WHAT NEEDS TO BE DONE:
Write out again each line of the material below, unchanged, from the first one to the line that holds "The target was".

-------- EXERCISE INPUTS --------

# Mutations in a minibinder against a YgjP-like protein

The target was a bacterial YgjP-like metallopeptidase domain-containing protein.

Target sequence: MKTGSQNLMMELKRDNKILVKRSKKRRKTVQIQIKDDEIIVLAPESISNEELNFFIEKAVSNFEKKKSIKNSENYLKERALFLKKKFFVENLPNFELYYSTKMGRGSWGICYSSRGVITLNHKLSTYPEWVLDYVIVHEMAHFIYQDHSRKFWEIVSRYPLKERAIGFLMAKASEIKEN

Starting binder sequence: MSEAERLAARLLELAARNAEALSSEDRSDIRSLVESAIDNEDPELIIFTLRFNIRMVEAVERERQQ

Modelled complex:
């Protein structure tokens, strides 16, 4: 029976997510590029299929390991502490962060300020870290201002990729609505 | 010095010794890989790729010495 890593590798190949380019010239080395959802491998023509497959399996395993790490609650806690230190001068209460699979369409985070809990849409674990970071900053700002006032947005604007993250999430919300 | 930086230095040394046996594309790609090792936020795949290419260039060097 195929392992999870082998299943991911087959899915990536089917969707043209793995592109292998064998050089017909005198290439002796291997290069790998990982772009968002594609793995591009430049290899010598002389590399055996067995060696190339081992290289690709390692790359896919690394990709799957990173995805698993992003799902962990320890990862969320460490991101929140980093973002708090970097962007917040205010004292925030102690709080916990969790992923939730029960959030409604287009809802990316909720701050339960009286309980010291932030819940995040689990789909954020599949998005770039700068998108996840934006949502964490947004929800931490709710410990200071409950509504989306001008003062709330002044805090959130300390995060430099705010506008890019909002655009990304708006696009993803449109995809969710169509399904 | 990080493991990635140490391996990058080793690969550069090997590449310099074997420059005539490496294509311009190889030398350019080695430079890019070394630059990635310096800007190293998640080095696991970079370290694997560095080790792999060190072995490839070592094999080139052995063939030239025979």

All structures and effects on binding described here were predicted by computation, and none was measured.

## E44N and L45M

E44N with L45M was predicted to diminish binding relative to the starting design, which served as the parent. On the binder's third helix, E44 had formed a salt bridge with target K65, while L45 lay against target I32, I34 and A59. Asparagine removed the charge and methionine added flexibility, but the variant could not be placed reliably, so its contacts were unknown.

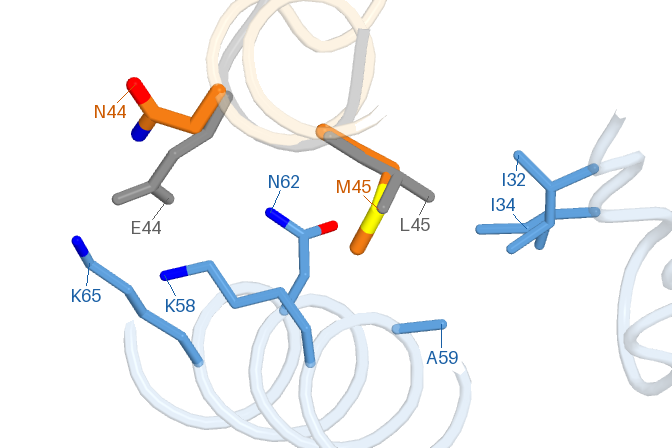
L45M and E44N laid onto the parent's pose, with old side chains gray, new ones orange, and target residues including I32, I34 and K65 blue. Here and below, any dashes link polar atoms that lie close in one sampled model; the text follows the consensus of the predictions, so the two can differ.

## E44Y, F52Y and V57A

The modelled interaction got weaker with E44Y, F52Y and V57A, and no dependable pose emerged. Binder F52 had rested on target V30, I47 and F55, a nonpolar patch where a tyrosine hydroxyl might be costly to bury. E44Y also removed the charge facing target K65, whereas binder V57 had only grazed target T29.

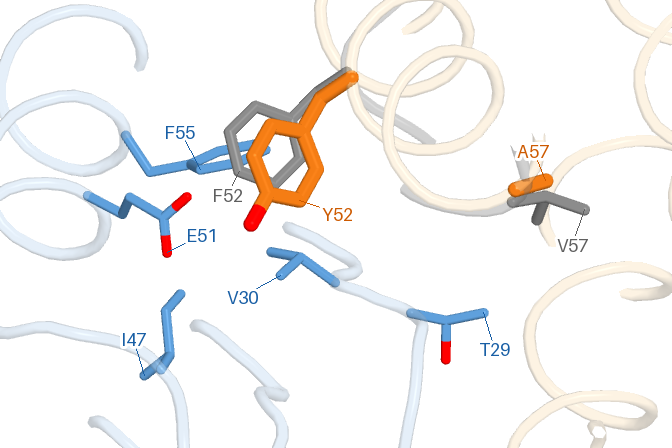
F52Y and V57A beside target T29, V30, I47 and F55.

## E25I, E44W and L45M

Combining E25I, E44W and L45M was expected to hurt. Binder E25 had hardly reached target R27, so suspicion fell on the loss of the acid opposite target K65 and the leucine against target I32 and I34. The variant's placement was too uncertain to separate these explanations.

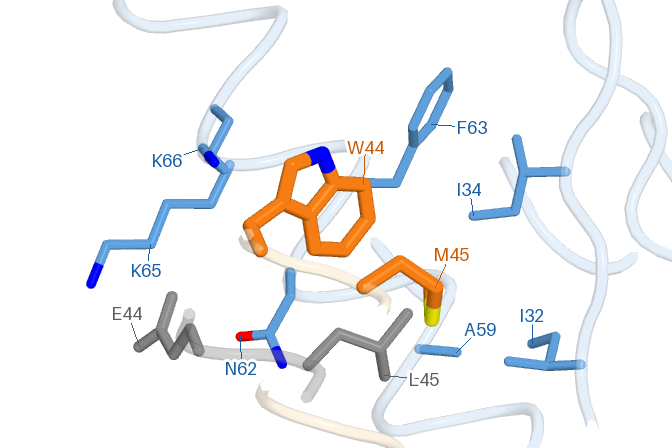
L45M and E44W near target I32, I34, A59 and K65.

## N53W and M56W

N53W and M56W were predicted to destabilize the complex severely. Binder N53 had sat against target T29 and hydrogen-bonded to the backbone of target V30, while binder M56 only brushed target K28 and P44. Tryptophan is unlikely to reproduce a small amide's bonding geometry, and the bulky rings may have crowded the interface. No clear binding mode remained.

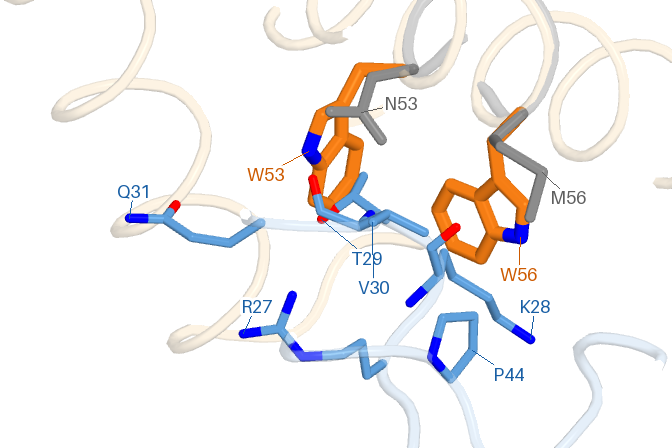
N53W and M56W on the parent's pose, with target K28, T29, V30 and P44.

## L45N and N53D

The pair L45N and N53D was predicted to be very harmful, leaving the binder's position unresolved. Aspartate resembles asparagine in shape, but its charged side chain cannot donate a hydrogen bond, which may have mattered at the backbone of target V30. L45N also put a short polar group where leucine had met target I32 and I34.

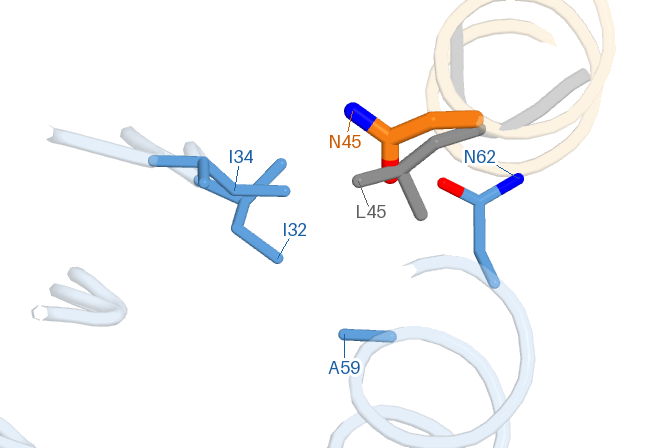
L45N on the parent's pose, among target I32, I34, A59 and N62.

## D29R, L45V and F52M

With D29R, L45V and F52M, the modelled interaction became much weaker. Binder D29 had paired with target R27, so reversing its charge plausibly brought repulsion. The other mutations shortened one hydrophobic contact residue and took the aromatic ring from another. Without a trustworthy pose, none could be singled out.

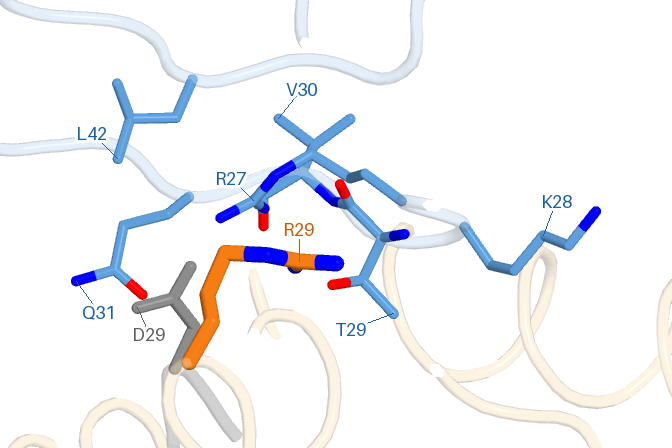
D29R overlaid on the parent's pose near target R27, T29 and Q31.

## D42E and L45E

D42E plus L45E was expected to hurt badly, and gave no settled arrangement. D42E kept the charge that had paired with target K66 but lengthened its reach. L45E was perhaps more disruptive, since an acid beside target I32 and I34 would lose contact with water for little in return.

--------

SOLUTION TO THIS EXERCISE:
# Mutations in a minibinder against a YgjP-like protein

The target was a bacterial YgjP-like metallopeptidase domain-containing protein.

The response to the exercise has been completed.